-- ASSIGNMENT --
From the line containing "M23->Y gives a" through the end of the entries, please repeat every line exactly and nothing more; the pictures do not belong in the copy.

==========

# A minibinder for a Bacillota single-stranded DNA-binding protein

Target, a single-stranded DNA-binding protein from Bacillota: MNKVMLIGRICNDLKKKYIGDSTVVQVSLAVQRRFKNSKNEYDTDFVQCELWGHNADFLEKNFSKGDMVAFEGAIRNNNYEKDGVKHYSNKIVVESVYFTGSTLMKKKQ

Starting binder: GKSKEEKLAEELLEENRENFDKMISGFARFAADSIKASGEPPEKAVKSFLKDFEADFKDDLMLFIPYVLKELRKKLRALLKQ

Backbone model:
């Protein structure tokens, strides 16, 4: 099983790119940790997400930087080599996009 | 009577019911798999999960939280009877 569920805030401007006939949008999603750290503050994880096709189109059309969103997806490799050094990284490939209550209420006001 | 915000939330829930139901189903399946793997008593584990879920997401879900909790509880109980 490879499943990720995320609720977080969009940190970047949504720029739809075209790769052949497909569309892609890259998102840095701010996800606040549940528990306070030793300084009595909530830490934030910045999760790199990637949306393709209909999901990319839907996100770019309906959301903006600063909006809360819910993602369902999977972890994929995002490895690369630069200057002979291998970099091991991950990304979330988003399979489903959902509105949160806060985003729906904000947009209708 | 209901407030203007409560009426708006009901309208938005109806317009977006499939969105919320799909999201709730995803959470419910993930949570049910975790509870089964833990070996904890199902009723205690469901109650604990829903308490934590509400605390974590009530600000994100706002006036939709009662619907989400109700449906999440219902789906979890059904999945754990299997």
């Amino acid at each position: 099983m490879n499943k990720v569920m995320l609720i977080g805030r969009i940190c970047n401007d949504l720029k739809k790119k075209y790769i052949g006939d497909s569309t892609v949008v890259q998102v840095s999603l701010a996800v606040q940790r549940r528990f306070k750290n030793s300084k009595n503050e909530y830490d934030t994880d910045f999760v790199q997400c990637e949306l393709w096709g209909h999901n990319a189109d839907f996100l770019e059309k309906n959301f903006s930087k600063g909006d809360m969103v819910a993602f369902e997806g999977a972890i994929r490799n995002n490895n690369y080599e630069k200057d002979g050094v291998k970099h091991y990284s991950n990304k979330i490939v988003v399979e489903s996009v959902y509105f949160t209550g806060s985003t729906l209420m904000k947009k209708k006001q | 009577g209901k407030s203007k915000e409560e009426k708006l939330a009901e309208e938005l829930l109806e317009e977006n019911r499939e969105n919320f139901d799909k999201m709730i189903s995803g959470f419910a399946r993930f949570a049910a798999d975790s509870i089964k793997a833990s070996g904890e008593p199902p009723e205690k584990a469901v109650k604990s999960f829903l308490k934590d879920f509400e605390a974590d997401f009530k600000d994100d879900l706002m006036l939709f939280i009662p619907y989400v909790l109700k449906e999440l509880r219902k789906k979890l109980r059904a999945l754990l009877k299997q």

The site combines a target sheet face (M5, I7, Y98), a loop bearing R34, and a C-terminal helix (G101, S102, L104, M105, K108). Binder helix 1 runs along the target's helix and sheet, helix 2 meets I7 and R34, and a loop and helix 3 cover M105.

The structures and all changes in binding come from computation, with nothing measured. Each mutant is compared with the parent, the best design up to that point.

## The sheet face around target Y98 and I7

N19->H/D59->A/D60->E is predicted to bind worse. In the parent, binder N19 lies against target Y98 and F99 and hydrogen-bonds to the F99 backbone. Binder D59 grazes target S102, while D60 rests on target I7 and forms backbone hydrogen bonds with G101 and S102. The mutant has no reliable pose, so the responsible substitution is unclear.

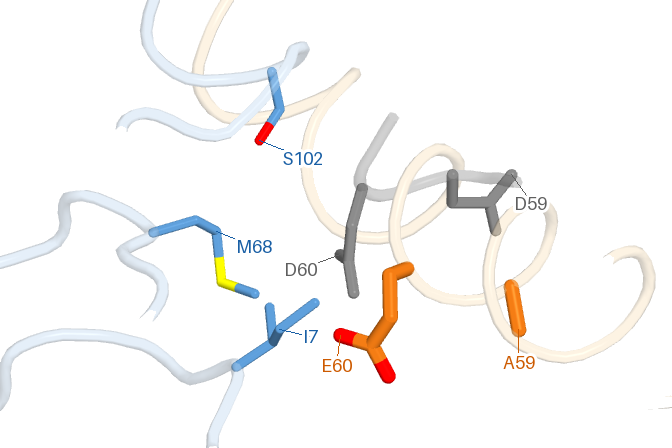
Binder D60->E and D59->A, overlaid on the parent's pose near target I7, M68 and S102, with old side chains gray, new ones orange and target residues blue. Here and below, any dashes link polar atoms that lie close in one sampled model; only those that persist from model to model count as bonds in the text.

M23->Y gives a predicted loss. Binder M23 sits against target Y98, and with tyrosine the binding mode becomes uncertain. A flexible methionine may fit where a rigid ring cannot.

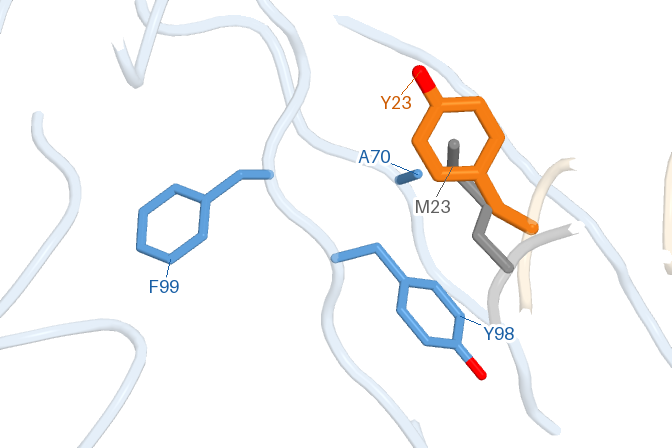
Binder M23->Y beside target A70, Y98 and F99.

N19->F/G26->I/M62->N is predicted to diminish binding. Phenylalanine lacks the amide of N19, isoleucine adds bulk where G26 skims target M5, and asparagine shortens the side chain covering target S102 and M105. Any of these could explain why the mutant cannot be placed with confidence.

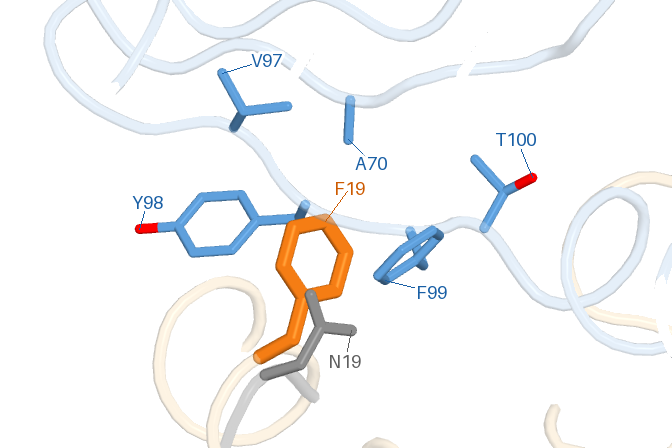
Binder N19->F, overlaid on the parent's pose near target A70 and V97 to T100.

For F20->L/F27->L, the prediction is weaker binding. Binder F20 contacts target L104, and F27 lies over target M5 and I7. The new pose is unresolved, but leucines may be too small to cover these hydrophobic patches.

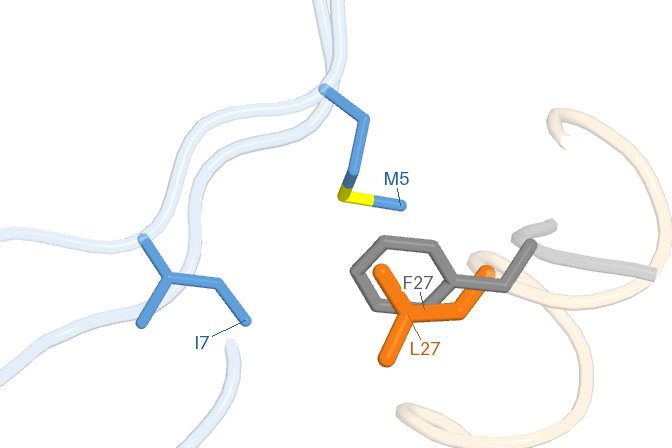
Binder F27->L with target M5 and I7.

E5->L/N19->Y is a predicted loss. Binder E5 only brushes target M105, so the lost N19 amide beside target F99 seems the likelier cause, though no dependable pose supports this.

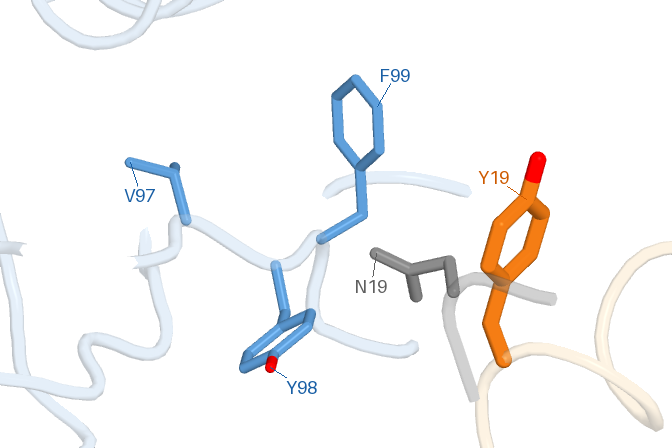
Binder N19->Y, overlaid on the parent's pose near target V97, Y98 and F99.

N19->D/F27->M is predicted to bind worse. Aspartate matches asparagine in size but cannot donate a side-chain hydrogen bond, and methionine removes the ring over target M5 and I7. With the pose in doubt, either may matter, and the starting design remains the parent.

==========

-- RESULT --
M23->Y gives a predicted loss. Binder M23 sits against target Y98, and with tyrosine the binding mode becomes uncertain. A flexible methionine may fit where a rigid ring cannot.

Binder M23->Y beside target A70, Y98 and F99.

N19->F/G26->I/M62->N is predicted to diminish binding. Phenylalanine lacks the amide of N19, isoleucine adds bulk where G26 skims target M5, and asparagine shortens the side chain covering target S102 and M105. Any of these could explain why the mutant cannot be placed with confidence.

Binder N19->F, overlaid on the parent's pose near target A70 and V97 to T100.

For F20->L/F27->L, the prediction is weaker binding. Binder F20 contacts target L104, and F27 lies over target M5 and I7. The new pose is unresolved, but leucines may be too small to cover these hydrophobic patches.

Binder F27->L with target M5 and I7.

E5->L/N19->Y is a predicted loss. Binder E5 only brushes target M105, so the lost N19 amide beside target F99 seems the likelier cause, though no dependable pose supports this.

Binder N19->Y, overlaid on the parent's pose near target V97, Y98 and F99.

N19->D/F27->M is predicted to bind worse. Aspartate matches asparagine in size but cannot donate a side-chain hydrogen bond, and methionine removes the ring over target M5 and I7. With the pose in doubt, either may matter, and the starting design remains the parent.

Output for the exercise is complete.